Tel est le thème choisi pour la journée de rencontre des représentants Eglise Verte des communautés du 92 Nord qui aura lieu le 14 juin à la paroisse d’Asnières Bois-Colombes.
Notre maison commune : ce sont d’abord nos 2 maisons et leurs jardins situés rue Raspail et rue Victor-Hugo que nous partageons entre nos 4 associations et avec l’ensemble des activités qui s’y déroulent tout au long de la semaine. Ce sont nos 2 grandes salles qui accueillent le culte le dimanche matin, ce sont toutes les bénévoles et les personnes qui fréquentent ces lieux, ce sont aussi les liens qui nous unissent, le journal Ensemble qui nous rassemble.
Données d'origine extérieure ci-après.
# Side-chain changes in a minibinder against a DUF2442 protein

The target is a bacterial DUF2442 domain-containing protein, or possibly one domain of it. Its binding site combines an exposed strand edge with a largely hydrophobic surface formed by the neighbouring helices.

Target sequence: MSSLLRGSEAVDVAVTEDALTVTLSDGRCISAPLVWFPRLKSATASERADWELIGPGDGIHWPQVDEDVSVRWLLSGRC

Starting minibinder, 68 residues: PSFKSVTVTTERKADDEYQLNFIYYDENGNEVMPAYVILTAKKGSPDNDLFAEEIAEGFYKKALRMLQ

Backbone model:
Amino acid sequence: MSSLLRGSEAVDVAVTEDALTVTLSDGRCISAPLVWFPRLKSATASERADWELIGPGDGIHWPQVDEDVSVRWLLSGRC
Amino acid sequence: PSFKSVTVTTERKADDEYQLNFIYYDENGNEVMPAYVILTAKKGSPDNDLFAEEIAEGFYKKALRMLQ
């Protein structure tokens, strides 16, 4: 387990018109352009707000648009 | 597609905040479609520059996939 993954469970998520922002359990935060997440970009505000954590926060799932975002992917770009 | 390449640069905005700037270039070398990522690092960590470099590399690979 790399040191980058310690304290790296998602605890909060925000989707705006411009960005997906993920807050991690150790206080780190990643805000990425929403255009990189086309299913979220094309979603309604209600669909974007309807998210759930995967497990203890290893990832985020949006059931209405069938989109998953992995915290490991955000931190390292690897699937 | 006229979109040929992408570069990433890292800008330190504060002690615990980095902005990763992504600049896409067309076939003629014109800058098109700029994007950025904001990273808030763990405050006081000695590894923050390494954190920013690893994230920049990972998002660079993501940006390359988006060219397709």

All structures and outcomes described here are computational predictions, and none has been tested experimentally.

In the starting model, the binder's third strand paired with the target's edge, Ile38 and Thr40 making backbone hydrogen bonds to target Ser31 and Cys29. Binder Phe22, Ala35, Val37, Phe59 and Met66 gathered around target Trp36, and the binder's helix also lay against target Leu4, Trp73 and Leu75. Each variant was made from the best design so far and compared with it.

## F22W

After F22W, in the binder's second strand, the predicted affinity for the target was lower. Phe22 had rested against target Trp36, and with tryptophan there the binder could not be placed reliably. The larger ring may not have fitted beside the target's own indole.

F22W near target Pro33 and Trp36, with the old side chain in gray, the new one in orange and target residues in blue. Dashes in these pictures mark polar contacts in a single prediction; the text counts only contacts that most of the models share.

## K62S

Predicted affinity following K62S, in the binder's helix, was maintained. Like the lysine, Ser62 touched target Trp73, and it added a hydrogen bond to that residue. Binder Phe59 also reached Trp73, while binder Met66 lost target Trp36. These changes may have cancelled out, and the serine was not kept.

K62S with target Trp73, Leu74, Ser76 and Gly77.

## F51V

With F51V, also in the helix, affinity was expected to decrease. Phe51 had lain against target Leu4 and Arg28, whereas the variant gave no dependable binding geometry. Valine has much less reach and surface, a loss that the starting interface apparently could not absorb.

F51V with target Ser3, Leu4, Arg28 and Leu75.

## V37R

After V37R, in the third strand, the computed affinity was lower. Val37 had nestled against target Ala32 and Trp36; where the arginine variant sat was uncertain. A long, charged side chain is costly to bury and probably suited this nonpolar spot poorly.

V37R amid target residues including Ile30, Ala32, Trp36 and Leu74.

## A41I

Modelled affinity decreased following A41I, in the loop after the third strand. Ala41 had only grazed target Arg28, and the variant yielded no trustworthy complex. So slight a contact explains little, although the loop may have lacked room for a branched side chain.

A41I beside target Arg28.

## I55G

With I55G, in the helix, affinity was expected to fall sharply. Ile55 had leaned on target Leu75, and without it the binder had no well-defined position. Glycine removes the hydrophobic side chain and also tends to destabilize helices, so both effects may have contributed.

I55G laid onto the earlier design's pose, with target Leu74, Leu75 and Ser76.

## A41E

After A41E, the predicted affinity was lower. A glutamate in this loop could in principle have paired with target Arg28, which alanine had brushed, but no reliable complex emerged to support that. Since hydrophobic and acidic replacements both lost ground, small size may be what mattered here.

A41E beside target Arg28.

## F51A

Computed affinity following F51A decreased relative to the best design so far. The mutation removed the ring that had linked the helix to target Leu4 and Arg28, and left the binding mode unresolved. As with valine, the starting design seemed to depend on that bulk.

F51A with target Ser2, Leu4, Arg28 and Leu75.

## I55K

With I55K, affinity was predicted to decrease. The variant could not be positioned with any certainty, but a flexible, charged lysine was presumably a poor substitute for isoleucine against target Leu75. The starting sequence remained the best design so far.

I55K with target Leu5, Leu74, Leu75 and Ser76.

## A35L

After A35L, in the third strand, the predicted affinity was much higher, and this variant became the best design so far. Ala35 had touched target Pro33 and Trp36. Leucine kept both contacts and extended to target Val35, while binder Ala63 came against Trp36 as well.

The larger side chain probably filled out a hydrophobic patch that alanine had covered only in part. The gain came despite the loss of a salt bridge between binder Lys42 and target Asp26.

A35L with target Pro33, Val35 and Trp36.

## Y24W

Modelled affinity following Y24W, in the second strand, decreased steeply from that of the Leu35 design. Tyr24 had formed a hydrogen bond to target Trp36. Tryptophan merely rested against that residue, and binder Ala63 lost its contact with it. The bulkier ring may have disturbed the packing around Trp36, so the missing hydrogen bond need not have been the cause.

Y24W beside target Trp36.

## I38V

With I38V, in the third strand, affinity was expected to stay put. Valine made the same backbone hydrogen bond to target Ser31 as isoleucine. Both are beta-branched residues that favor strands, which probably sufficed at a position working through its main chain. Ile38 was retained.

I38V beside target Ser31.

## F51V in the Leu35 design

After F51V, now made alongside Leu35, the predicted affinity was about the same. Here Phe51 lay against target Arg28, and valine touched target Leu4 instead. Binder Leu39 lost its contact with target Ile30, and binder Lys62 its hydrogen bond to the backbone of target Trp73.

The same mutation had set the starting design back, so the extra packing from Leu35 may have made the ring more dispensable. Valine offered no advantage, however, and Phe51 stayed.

Fleurir c’est bien sûr planter, faire pousser, tailler, arroser, pour y faire croître des fleurs, des légumes, des herbes aromatiques, pour y nourrir les humains et les abeilles des ruches.
Fleurir c’est aussi créer des liens, tisser des relations, prendre soin de l’humain qui vient à notre rencontre, l’accueillir, l’écouter, nourrir le corps, le cœur et l’âme d’affectivité.
Ensemble nous partagerons dimanche nos expériences, nos bonnes idées, nos questions, nos réalisations, pour rapprocher les humains entre eux et avec leur environnement, pour développer la relation à plus grand que soi, qu’on l’appelle Dieu ou le sens de la vie, pour faire grandir la fraternité, la solidarité, le respect de la vie, le respect de soi et de l’autre, le respect de la terre et des créatures, la dignité de tous.
Fleurir notre maison commune c’est prendre soin de 4 relations fondamentales : relation à la création, à soi, aux autres, à Dieu. C’est développer en chacun de nous un être nouveau capable de retrouver le lien avec la nature, sans se placer hors-sol, au-dessus de la création.
C’est retrouver notre vocation de trait d’union entre la terre et le ciel, de pont entre le matériel et le spirituel, entre le visible et l’invisible, entre l’éternel et le temporel.
Nous appartenons à la terre, tel que nous le rappelle le récit biblique de la Genèse, dans lequel Dieu façonne l’être humain à partir de la glaise. « Le vivant est un » disait le biologiste Jean-Marie Pelt. Et cela nous invite à une posture d’humilité, qui a la même racine « humus » que le mot humain, c’est-à-dire la terre.
Nous appartenons à la terre mais aussi au ciel, car crées à partir de la terre à l’image de Dieu qui insuffle une haleine de vie pour faire un être vivant, doté comme lui d’une puissance de désir faite d’amour, de paix et de solidarité. Cette puissance ne nous donne pas un droit de supériorité ou de domination mais un devoir de responsabilité.
Nous sommes invités à nous réconcilier avec la terre, avec la terre qui vit en nous, et aussi avec notre terre intérieure qui est animée par une puissance de désir qui ne peut s’accomplir en plénitude que dans une union à Dieu et à tous nos frères et sœurs de la terre, humains et autres qu’humains, dans une relation d’amour.